* **WHAT TO PRODUCE**
Two lines in the data below mark the range: the one with "E44I with target I141, Q144, I145 and L148." and the one with "## Step 3: L39R". Return both, along with every line between them, exactly.

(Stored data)
··········
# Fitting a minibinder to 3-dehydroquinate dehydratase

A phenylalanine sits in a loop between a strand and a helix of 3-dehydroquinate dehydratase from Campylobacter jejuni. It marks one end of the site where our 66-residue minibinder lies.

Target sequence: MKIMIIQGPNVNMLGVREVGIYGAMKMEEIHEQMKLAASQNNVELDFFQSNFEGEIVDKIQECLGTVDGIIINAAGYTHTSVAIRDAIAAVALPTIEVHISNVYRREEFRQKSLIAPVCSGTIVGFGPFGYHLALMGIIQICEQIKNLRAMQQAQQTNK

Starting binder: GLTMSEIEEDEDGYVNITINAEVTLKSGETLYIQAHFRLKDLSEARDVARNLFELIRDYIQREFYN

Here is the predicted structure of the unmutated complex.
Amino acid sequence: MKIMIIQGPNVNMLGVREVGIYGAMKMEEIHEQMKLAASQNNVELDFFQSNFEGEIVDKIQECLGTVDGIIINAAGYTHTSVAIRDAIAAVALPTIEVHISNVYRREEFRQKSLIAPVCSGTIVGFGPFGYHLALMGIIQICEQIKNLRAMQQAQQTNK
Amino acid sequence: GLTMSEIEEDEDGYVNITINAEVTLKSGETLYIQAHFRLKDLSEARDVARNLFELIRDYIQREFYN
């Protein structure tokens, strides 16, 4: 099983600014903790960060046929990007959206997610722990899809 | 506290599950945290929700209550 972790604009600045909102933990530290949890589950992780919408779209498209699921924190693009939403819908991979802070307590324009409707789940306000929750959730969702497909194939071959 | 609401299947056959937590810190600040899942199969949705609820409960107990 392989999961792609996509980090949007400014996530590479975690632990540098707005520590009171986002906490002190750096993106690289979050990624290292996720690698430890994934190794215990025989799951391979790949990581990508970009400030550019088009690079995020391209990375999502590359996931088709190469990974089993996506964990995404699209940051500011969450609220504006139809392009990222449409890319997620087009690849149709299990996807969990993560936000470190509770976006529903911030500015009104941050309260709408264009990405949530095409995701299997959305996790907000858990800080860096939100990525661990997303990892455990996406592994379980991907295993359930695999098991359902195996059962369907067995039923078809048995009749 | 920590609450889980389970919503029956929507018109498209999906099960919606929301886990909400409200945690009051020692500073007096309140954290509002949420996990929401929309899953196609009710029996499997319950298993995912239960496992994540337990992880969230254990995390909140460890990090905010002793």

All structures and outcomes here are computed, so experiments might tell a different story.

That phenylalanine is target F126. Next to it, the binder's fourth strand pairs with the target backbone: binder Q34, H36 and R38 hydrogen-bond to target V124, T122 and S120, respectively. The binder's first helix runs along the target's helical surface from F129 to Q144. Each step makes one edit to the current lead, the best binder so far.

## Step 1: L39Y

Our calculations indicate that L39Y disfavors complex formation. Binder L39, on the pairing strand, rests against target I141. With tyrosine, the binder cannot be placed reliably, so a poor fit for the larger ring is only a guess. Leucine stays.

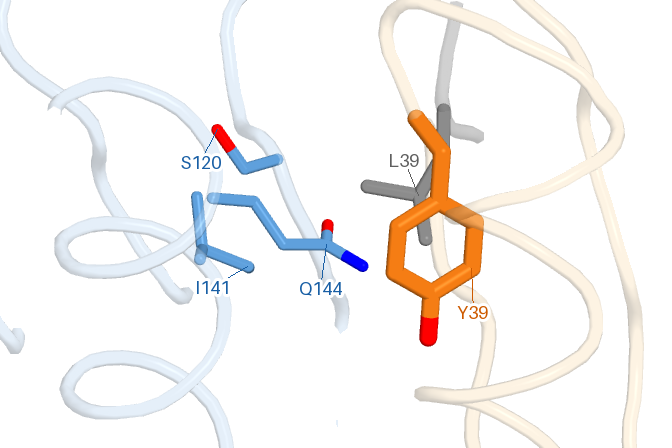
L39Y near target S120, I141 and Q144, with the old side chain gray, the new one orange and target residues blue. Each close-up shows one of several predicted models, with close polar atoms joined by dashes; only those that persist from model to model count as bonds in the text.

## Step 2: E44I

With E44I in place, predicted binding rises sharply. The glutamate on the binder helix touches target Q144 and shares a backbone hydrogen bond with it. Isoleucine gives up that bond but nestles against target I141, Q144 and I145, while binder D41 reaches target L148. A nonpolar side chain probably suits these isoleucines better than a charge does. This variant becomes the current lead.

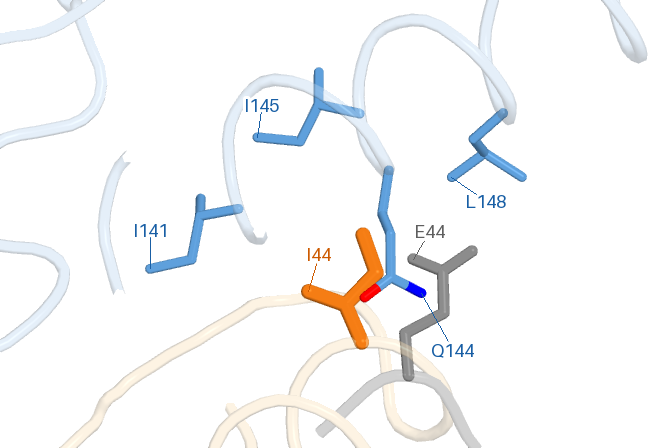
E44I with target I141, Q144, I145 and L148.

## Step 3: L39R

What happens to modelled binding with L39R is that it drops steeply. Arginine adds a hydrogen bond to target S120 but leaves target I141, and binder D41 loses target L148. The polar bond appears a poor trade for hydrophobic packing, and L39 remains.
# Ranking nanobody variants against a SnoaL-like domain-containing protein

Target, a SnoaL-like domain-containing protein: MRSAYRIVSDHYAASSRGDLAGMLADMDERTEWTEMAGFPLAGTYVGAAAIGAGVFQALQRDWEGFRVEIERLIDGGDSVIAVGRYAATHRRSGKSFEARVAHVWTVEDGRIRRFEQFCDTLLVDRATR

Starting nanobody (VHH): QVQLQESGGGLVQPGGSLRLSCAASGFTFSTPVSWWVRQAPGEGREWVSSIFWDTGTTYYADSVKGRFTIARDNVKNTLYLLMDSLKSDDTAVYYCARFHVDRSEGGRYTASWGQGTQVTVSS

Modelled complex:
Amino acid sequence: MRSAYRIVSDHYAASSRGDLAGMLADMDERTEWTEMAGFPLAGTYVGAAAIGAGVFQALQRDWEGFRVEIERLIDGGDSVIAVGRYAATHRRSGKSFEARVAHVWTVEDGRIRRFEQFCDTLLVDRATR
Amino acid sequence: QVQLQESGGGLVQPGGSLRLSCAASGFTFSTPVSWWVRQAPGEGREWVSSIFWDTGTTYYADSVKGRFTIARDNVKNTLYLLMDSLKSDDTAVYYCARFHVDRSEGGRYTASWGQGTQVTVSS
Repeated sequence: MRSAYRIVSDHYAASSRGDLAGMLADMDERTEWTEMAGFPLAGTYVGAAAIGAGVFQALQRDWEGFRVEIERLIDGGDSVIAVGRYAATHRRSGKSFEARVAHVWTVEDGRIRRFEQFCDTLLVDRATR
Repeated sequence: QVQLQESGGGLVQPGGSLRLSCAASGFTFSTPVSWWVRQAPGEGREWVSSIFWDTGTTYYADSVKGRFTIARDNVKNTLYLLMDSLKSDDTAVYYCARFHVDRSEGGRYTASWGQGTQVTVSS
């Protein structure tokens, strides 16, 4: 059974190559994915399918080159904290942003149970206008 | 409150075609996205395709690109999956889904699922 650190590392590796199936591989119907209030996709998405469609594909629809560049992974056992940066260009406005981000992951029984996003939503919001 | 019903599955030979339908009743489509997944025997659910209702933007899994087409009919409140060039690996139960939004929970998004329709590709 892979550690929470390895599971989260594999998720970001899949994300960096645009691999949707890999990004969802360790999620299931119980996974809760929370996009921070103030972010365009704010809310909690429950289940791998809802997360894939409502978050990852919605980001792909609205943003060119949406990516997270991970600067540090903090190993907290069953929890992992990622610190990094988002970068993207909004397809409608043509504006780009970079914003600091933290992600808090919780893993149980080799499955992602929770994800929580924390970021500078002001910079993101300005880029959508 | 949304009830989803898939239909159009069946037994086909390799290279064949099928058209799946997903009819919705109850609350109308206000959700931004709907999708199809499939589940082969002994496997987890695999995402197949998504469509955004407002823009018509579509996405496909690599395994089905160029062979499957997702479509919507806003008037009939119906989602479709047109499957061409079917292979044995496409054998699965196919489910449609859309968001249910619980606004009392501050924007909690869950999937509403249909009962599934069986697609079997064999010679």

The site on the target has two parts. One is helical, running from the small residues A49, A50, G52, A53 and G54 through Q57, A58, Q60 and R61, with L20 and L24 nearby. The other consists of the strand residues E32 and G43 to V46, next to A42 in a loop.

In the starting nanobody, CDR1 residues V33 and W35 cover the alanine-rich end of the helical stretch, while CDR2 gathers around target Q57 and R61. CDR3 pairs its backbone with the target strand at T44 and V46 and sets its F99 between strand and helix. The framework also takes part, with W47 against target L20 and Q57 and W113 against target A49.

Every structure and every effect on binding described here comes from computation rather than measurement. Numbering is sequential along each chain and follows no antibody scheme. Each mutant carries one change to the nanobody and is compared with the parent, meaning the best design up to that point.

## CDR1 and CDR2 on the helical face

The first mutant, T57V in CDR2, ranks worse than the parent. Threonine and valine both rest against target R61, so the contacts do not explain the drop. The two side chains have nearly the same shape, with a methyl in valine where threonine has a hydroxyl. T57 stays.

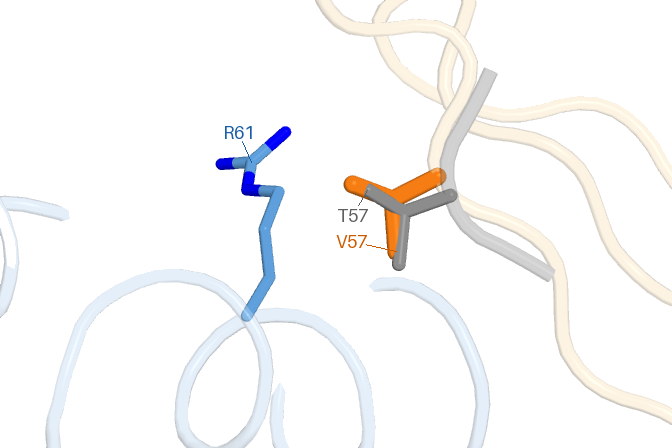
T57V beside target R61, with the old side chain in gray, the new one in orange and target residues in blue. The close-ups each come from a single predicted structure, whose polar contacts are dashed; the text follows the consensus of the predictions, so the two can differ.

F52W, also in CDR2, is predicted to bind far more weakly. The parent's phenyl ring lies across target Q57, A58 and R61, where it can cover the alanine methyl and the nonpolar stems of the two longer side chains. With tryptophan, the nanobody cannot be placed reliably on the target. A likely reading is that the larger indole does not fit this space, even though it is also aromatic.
··········
* **RESULT OF THE EXERCISE**
E44I with target I141, Q144, I145 and L148.

## Step 3: L39R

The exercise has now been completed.